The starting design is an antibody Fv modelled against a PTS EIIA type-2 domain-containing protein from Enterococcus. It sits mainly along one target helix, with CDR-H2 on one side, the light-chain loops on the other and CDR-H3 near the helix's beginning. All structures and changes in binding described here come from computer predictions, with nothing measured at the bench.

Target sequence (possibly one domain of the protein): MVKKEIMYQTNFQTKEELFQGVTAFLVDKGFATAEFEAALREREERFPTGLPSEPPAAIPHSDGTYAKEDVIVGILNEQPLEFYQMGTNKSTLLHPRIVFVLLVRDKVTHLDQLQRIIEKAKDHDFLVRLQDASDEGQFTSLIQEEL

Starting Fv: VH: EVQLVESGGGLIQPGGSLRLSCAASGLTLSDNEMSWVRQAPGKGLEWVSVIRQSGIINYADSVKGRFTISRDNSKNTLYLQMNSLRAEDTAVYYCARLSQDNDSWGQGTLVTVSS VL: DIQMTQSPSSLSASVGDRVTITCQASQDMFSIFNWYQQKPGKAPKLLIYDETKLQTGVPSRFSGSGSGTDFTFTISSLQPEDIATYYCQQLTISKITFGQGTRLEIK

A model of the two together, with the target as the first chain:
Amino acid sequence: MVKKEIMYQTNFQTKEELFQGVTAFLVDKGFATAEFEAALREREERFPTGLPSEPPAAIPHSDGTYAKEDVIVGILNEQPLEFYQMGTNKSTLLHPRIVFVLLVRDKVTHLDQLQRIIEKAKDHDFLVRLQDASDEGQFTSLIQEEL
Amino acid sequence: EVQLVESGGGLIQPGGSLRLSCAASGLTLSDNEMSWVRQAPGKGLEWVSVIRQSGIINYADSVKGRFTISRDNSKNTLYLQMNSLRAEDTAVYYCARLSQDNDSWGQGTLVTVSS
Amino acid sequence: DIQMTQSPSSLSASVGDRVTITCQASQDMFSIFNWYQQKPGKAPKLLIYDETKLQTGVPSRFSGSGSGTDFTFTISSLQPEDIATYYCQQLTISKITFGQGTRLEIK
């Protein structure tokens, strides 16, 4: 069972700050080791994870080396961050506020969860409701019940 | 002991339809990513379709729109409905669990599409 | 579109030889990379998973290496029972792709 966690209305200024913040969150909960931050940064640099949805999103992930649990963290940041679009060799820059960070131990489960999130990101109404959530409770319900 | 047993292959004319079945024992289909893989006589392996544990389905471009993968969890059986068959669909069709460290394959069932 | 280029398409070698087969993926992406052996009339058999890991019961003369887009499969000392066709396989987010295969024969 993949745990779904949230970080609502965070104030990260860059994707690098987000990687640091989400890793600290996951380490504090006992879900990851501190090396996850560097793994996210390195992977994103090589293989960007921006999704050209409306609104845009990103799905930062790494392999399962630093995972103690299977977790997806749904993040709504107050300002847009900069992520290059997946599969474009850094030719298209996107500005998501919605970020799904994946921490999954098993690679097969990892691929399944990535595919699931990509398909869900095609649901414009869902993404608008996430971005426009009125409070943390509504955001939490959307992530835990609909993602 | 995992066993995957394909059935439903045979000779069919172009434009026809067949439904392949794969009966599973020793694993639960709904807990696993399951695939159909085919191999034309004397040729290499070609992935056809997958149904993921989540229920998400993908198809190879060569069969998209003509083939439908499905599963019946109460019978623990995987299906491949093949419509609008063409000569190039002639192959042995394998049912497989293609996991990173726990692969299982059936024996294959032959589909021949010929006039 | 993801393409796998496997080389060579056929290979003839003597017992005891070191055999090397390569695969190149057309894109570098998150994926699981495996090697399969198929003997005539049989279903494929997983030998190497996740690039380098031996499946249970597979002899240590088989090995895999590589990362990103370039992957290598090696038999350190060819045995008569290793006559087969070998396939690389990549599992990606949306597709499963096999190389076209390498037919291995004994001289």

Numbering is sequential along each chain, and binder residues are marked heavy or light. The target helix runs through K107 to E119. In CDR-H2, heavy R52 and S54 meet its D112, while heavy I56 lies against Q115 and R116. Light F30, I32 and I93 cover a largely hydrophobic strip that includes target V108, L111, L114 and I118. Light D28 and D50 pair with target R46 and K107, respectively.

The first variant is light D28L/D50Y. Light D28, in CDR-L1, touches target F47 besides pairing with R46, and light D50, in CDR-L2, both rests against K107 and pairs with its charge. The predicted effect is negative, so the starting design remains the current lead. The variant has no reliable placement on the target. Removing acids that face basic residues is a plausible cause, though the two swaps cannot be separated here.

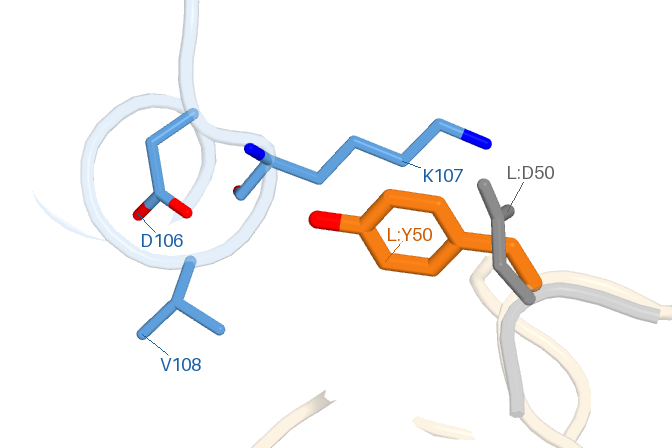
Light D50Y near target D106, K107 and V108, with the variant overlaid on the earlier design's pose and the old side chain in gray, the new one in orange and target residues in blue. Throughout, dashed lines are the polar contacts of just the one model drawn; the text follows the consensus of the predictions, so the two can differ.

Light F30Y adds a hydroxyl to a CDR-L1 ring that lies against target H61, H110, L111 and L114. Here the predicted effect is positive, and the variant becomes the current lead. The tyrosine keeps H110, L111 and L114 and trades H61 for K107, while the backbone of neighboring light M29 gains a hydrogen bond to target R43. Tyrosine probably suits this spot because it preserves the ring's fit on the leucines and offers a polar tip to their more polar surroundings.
************
WORK TO COMPLETE: Output the data exactly. Pictures don't belong in the result.

SOLUTION TO THIS EXERCISE:
The starting design is an antibody Fv modelled against a PTS EIIA type-2 domain-containing protein from Enterococcus. It sits mainly along one target helix, with CDR-H2 on one side, the light-chain loops on the other and CDR-H3 near the helix's beginning. All structures and changes in binding described here come from computer predictions, with nothing measured at the bench.

Target sequence (possibly one domain of the protein): MVKKEIMYQTNFQTKEELFQGVTAFLVDKGFATAEFEAALREREERFPTGLPSEPPAAIPHSDGTYAKEDVIVGILNEQPLEFYQMGTNKSTLLHPRIVFVLLVRDKVTHLDQLQRIIEKAKDHDFLVRLQDASDEGQFTSLIQEEL

Starting Fv: VH: EVQLVESGGGLIQPGGSLRLSCAASGLTLSDNEMSWVRQAPGKGLEWVSVIRQSGIINYADSVKGRFTISRDNSKNTLYLQMNSLRAEDTAVYYCARLSQDNDSWGQGTLVTVSS VL: DIQMTQSPSSLSASVGDRVTITCQASQDMFSIFNWYQQKPGKAPKLLIYDETKLQTGVPSRFSGSGSGTDFTFTISSLQPEDIATYYCQQLTISKITFGQGTRLEIK

A model of the two together, with the target as the first chain:
Amino acid sequence: MVKKEIMYQTNFQTKEELFQGVTAFLVDKGFATAEFEAALREREERFPTGLPSEPPAAIPHSDGTYAKEDVIVGILNEQPLEFYQMGTNKSTLLHPRIVFVLLVRDKVTHLDQLQRIIEKAKDHDFLVRLQDASDEGQFTSLIQEEL
Amino acid sequence: EVQLVESGGGLIQPGGSLRLSCAASGLTLSDNEMSWVRQAPGKGLEWVSVIRQSGIINYADSVKGRFTISRDNSKNTLYLQMNSLRAEDTAVYYCARLSQDNDSWGQGTLVTVSS
Amino acid sequence: DIQMTQSPSSLSASVGDRVTITCQASQDMFSIFNWYQQKPGKAPKLLIYDETKLQTGVPSRFSGSGSGTDFTFTISSLQPEDIATYYCQQLTISKITFGQGTRLEIK
């Protein structure tokens, strides 16, 4: 069972700050080791994870080396961050506020969860409701019940 | 002991339809990513379709729109409905669990599409 | 579109030889990379998973290496029972792709 966690209305200024913040969150909960931050940064640099949805999103992930649990963290940041679009060799820059960070131990489960999130990101109404959530409770319900 | 047993292959004319079945024992289909893989006589392996544990389905471009993968969890059986068959669909069709460290394959069932 | 280029398409070698087969993926992406052996009339058999890991019961003369887009499969000392066709396989987010295969024969 993949745990779904949230970080609502965070104030990260860059994707690098987000990687640091989400890793600290996951380490504090006992879900990851501190090396996850560097793994996210390195992977994103090589293989960007921006999704050209409306609104845009990103799905930062790494392999399962630093995972103690299977977790997806749904993040709504107050300002847009900069992520290059997946599969474009850094030719298209996107500005998501919605970020799904994946921490999954098993690679097969990892691929399944990535595919699931990509398909869900095609649901414009869902993404608008996430971005426009009125409070943390509504955001939490959307992530835990609909993602 | 995992066993995957394909059935439903045979000779069919172009434009026809067949439904392949794969009966599973020793694993639960709904807990696993399951695939159909085919191999034309004397040729290499070609992935056809997958149904993921989540229920998400993908198809190879060569069969998209003509083939439908499905599963019946109460019978623990995987299906491949093949419509609008063409000569190039002639192959042995394998049912497989293609996991990173726990692969299982059936024996294959032959589909021949010929006039 | 993801393409796998496997080389060579056929290979003839003597017992005891070191055999090397390569695969190149057309894109570098998150994926699981495996090697399969198929003997005539049989279903494929997983030998190497996740690039380098031996499946249970597979002899240590088989090995895999590589990362990103370039992957290598090696038999350190060819045995008569290793006559087969070998396939690389990549599992990606949306597709499963096999190389076209390498037919291995004994001289």

Numbering is sequential along each chain, and binder residues are marked heavy or light. The target helix runs through K107 to E119. In CDR-H2, heavy R52 and S54 meet its D112, while heavy I56 lies against Q115 and R116. Light F30, I32 and I93 cover a largely hydrophobic strip that includes target V108, L111, L114 and I118. Light D28 and D50 pair with target R46 and K107, respectively.

The first variant is light D28L/D50Y. Light D28, in CDR-L1, touches target F47 besides pairing with R46, and light D50, in CDR-L2, both rests against K107 and pairs with its charge. The predicted effect is negative, so the starting design remains the current lead. The variant has no reliable placement on the target. Removing acids that face basic residues is a plausible cause, though the two swaps cannot be separated here.

Light D50Y near target D106, K107 and V108, with the variant overlaid on the earlier design's pose and the old side chain in gray, the new one in orange and target residues in blue. Throughout, dashed lines are the polar contacts of just the one model drawn; the text follows the consensus of the predictions, so the two can differ.

Light F30Y adds a hydroxyl to a CDR-L1 ring that lies against target H61, H110, L111 and L114. Here the predicted effect is positive, and the variant becomes the current lead. The tyrosine keeps H110, L111 and L114 and trades H61 for K107, while the backbone of neighboring light M29 gains a hydrogen bond to target R43. Tyrosine probably suits this spot because it preserves the ring's fit on the leucines and offers a polar tip to their more polar surroundings.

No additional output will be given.